Work to complete – The task calls for the lines below from the line with "The first round" to the line with "Ser53Asp with the", both ends included, copied exactly, without any pictures.

==== Exercise input

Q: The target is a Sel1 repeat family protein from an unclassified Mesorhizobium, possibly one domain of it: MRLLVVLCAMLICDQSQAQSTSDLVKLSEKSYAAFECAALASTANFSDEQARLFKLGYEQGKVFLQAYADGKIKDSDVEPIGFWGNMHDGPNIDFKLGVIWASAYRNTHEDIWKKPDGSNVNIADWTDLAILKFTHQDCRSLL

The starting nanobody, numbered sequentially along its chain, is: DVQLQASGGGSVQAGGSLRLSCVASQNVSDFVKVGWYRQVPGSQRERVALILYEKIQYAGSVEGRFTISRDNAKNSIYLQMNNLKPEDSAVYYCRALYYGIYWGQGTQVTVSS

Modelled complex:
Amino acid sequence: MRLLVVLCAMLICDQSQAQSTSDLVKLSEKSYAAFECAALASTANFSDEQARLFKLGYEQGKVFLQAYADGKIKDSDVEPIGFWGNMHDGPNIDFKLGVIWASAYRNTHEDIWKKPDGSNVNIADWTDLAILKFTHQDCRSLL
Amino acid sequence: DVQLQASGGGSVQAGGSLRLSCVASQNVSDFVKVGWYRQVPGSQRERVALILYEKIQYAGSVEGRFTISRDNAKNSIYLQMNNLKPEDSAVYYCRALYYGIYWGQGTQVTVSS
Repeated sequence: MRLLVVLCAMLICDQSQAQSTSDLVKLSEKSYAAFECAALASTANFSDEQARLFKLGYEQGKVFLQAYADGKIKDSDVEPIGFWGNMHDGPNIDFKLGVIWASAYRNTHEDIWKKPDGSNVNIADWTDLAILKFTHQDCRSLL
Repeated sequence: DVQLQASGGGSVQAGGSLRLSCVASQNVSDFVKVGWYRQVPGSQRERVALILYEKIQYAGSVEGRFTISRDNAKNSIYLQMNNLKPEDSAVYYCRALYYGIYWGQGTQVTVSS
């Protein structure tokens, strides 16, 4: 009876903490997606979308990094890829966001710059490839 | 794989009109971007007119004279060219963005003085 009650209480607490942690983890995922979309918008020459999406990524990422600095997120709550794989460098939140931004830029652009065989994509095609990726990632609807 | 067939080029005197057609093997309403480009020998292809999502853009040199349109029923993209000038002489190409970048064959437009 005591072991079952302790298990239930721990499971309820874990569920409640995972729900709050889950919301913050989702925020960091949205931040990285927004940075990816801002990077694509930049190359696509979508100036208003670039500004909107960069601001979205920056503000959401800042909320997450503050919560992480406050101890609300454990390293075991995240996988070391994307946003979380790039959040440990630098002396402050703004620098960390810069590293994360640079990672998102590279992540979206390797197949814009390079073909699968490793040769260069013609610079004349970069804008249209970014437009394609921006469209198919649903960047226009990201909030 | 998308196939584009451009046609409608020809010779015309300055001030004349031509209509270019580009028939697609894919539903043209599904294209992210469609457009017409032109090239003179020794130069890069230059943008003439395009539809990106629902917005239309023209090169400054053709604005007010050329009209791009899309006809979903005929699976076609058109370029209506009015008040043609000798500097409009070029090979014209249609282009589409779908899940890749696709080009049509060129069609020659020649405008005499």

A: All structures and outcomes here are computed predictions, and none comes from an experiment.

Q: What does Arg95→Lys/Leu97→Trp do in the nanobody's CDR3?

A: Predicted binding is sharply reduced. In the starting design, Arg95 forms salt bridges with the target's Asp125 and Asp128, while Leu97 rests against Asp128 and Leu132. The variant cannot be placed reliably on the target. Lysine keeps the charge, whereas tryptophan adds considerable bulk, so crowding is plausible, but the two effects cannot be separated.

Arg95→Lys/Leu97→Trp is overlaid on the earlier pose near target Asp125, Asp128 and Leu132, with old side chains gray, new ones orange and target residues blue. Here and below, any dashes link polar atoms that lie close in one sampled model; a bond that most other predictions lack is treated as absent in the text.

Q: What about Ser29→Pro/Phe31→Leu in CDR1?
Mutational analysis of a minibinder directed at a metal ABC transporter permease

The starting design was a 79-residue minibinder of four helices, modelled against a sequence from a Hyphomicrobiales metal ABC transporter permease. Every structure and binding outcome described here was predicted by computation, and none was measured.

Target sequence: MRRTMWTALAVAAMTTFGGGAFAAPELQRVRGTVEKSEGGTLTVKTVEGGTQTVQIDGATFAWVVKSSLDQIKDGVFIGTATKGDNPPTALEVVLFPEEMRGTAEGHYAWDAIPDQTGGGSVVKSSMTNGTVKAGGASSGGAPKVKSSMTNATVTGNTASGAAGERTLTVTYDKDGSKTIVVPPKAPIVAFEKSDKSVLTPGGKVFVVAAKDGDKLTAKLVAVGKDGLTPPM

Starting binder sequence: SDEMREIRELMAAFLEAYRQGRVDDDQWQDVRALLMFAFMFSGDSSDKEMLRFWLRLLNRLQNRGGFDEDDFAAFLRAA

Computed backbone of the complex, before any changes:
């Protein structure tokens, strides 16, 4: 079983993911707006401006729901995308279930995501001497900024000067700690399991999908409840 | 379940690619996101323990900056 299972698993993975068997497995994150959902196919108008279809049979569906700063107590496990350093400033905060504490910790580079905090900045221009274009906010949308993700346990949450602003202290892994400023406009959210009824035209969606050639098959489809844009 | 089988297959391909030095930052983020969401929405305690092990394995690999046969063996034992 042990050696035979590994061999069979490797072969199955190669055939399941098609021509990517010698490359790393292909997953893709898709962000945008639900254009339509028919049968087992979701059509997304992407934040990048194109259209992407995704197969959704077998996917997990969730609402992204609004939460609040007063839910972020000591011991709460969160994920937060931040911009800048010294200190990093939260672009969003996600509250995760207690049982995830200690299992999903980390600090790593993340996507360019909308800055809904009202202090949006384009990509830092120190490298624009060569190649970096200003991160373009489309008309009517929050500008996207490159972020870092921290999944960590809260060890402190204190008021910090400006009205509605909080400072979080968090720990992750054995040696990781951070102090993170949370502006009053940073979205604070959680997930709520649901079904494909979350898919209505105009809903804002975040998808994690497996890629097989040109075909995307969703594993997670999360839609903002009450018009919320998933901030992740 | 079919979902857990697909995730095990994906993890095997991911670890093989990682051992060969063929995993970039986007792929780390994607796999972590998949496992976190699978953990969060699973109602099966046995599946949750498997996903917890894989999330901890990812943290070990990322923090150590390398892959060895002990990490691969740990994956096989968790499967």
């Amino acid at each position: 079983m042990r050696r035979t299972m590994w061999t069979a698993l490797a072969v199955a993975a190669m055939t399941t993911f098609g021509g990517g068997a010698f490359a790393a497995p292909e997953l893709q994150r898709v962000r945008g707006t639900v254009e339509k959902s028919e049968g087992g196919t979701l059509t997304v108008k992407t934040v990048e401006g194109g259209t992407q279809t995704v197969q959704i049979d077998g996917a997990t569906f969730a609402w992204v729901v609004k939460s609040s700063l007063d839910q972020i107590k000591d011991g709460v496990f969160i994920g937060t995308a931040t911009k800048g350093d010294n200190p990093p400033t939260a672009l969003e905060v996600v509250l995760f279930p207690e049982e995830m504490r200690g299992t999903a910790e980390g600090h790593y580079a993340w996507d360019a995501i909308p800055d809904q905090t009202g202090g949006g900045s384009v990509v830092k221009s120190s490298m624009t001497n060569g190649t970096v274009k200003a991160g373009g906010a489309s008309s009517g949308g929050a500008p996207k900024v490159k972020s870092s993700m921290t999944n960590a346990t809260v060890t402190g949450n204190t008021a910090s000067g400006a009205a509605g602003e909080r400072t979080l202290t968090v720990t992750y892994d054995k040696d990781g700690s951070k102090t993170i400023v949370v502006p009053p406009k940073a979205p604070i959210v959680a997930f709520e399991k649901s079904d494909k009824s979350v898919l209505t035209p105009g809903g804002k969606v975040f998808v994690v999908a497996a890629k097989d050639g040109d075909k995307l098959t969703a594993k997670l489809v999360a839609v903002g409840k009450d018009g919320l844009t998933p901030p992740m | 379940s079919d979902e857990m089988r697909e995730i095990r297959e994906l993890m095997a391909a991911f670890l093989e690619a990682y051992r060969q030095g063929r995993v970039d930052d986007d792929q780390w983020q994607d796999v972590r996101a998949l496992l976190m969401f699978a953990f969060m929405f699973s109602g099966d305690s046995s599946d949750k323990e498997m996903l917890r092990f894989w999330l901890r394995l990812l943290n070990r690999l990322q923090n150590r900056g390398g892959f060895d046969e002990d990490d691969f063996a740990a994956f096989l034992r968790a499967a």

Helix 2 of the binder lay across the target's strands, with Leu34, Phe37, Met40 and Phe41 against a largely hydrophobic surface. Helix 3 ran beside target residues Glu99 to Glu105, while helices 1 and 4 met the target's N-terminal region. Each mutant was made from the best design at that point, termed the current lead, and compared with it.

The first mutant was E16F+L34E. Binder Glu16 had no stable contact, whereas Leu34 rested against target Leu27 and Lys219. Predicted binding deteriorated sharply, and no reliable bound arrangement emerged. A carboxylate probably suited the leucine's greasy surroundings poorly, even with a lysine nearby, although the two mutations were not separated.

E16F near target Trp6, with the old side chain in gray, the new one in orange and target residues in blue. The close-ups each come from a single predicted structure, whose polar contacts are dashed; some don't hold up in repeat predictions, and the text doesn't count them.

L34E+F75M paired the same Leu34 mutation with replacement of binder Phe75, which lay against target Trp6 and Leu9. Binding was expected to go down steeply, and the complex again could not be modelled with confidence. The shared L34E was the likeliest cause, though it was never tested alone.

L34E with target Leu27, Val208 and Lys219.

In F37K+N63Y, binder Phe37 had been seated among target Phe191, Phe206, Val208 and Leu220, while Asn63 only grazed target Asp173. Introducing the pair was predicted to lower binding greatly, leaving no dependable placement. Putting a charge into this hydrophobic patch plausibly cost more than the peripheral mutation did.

========
==== Exercise input

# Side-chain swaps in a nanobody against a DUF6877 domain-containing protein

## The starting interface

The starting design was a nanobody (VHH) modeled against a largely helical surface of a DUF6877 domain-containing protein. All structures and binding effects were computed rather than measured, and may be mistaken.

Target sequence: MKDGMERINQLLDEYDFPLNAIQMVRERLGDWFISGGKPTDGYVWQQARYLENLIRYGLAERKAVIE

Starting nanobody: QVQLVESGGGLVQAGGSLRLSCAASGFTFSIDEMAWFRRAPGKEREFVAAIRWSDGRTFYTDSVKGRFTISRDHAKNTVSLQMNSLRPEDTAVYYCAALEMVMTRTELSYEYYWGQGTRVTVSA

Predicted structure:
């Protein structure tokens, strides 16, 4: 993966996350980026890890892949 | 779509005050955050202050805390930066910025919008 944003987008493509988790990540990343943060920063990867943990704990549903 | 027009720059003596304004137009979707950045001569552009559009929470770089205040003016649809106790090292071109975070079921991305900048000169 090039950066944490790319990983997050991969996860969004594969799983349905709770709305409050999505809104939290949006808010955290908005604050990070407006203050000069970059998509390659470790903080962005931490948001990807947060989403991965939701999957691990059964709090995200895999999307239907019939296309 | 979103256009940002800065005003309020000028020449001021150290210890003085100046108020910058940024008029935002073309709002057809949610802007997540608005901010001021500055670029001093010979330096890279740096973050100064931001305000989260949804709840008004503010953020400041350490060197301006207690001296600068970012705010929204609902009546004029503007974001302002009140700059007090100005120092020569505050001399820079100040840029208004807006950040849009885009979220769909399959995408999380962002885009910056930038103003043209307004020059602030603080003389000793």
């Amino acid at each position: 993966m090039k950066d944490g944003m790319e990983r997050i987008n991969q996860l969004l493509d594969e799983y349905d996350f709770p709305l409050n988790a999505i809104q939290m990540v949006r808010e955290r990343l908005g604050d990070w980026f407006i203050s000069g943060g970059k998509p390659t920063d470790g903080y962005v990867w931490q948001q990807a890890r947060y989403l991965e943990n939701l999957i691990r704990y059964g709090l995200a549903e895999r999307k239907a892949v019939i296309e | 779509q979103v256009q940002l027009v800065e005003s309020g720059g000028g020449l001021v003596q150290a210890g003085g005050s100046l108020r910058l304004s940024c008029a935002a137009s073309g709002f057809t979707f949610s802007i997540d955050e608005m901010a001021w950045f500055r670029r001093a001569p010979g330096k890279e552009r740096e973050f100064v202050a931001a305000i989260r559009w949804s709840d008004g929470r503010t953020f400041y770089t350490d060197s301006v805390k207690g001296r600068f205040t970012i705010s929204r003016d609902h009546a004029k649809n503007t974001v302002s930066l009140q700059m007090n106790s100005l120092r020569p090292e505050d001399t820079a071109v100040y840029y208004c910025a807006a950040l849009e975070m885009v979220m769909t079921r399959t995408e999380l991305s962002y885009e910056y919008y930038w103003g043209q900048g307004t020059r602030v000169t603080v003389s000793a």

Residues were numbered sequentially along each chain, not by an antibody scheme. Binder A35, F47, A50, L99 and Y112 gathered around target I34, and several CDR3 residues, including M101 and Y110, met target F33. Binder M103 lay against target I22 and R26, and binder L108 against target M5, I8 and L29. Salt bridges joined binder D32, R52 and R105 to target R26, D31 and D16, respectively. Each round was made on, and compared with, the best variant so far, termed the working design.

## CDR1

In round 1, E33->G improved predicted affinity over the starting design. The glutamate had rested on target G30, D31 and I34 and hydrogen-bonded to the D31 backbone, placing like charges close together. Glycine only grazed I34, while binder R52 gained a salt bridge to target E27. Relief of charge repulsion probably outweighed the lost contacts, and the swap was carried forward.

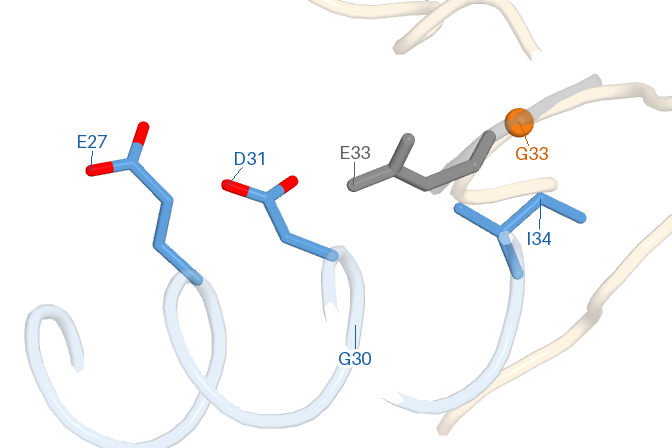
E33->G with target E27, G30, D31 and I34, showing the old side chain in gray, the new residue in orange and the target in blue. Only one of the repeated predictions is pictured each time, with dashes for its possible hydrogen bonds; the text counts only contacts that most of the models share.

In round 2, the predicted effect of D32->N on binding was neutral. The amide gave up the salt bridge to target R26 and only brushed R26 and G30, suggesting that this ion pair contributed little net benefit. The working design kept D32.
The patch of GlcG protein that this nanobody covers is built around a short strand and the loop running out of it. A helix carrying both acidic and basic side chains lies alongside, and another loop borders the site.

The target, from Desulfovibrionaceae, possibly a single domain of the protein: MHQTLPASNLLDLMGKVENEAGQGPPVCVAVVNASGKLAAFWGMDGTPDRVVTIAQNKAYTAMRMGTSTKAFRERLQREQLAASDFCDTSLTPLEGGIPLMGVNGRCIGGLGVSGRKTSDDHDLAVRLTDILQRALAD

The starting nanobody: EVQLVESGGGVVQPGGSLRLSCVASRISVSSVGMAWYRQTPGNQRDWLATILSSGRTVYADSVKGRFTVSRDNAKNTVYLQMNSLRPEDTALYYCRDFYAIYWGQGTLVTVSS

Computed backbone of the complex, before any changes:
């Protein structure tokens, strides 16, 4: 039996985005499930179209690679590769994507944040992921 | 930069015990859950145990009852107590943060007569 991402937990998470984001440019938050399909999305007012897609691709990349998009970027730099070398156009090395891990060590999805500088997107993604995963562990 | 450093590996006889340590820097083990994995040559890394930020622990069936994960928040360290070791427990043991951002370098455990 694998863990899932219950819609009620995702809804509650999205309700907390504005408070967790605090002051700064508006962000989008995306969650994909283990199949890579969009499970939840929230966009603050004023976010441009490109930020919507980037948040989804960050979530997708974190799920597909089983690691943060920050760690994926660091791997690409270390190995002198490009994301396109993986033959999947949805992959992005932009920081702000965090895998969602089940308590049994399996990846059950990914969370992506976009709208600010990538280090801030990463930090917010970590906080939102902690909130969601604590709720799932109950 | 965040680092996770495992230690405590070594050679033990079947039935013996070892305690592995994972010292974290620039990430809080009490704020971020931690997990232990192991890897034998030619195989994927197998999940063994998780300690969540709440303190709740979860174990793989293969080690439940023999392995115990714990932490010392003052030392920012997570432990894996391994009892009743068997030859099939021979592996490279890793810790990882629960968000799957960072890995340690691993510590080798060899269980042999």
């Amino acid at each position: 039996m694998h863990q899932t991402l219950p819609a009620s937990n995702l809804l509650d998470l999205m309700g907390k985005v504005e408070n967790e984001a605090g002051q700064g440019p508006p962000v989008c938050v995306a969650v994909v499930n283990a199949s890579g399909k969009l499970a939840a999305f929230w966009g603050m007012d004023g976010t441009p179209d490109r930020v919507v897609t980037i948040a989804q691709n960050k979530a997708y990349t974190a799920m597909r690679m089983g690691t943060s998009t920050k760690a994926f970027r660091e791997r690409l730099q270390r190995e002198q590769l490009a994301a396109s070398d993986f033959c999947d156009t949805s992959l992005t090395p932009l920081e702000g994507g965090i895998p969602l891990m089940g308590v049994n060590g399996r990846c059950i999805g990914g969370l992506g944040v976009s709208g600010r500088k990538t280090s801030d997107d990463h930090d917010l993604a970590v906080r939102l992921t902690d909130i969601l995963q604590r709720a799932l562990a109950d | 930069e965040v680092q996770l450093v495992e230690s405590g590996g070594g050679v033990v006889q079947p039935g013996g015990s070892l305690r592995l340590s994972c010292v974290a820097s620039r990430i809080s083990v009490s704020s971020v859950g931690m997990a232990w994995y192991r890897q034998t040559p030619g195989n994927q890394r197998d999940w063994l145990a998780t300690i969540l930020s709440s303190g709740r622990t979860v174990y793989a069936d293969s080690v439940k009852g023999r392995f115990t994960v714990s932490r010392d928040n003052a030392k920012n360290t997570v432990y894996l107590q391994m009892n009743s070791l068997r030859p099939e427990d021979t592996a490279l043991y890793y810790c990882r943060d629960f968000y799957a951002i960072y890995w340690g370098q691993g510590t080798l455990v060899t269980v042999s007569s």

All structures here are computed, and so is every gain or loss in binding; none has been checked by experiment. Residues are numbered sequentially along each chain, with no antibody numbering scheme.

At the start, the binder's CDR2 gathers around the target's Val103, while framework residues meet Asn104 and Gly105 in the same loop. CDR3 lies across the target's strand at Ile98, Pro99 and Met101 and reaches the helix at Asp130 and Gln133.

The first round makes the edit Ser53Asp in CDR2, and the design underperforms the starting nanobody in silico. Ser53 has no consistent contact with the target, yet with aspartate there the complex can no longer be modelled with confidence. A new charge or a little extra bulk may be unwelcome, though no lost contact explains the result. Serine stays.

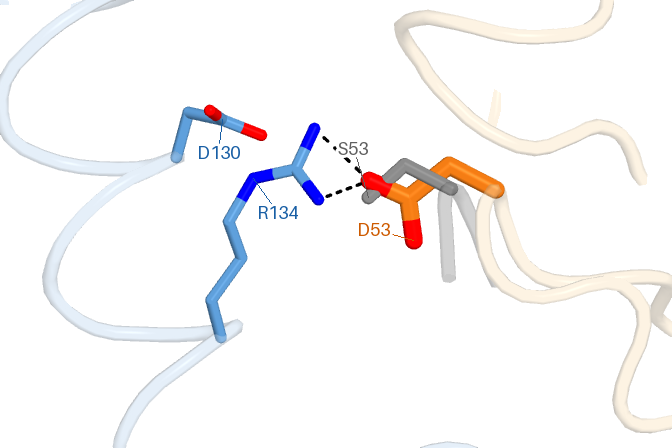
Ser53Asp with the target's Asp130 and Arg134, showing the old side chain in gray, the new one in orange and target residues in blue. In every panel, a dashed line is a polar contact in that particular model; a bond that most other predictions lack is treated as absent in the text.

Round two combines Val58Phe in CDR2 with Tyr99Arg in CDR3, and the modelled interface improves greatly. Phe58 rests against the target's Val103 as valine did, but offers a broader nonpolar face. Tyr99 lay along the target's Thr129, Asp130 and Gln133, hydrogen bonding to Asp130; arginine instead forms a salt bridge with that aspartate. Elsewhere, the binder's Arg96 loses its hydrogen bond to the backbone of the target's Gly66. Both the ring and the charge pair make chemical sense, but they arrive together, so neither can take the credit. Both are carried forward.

========
==== Exercise input

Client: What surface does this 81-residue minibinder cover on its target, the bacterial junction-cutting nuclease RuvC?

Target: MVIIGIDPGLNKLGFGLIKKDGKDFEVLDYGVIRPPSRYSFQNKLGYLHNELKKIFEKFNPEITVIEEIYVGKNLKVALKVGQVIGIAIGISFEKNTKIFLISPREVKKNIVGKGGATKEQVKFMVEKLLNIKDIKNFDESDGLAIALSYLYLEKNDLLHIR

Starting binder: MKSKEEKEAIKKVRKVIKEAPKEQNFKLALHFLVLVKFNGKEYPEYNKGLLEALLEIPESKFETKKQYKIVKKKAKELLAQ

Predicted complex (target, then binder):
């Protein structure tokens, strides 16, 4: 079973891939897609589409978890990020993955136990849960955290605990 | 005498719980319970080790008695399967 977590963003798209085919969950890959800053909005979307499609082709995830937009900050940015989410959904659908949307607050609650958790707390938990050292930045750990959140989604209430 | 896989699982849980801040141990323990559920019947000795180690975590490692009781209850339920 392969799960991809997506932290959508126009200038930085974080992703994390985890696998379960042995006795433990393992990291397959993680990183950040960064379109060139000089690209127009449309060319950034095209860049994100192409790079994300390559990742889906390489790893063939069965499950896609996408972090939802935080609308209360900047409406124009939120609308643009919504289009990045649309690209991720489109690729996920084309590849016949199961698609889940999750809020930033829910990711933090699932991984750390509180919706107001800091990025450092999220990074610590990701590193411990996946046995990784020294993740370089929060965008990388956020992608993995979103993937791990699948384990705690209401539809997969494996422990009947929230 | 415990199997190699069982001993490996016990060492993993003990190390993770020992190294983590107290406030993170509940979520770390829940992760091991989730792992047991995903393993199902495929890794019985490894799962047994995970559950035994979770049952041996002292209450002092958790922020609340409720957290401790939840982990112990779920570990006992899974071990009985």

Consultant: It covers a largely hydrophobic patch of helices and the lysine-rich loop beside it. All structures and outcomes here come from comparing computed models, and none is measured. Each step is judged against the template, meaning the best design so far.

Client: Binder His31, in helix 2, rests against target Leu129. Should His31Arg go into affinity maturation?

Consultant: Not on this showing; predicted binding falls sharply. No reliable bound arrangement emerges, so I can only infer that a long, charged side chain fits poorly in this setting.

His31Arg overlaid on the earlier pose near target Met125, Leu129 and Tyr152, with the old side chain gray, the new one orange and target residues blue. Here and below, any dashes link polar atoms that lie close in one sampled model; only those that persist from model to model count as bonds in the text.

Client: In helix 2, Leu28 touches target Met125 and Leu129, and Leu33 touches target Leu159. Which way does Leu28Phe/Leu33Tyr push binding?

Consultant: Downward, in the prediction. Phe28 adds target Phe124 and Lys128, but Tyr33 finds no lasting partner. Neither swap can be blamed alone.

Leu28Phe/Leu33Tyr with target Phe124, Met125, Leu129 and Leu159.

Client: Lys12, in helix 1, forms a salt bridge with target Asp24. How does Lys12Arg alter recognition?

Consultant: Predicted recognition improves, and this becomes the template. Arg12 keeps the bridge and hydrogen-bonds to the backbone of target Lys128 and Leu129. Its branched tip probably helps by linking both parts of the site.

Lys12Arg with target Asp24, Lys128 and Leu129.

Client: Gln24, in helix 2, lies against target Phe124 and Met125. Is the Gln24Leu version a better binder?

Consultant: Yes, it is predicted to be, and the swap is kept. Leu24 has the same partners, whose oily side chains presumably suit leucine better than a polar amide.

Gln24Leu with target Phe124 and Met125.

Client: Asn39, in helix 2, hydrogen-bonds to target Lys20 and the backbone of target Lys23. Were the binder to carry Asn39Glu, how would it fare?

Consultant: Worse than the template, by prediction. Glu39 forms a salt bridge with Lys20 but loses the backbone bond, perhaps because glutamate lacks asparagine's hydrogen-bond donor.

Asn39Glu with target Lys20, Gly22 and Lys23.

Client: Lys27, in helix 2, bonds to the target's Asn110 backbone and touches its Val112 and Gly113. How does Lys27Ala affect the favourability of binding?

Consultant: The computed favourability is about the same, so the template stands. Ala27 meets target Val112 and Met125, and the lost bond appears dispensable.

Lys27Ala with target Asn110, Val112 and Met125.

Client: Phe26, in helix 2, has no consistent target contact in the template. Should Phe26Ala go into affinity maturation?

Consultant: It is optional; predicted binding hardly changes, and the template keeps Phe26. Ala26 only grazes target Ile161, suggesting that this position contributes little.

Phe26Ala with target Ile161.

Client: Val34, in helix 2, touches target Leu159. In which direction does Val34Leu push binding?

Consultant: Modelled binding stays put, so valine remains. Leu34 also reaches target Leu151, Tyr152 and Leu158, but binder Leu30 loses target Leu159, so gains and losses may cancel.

========

Problem solution –
The first round makes the edit Ser53Asp in CDR2, and the design underperforms the starting nanobody in silico. Ser53 has no consistent contact with the target, yet with aspartate there the complex can no longer be modelled with confidence. A new charge or a little extra bulk may be unwelcome, though no lost contact explains the result. Serine stays.

Ser53Asp with the target's Asp130 and Arg134, showing the old side chain in gray, the new one in orange and target residues in blue. In every panel, a dashed line is a polar contact in that particular model; a bond that most other predictions lack is treated as absent in the text.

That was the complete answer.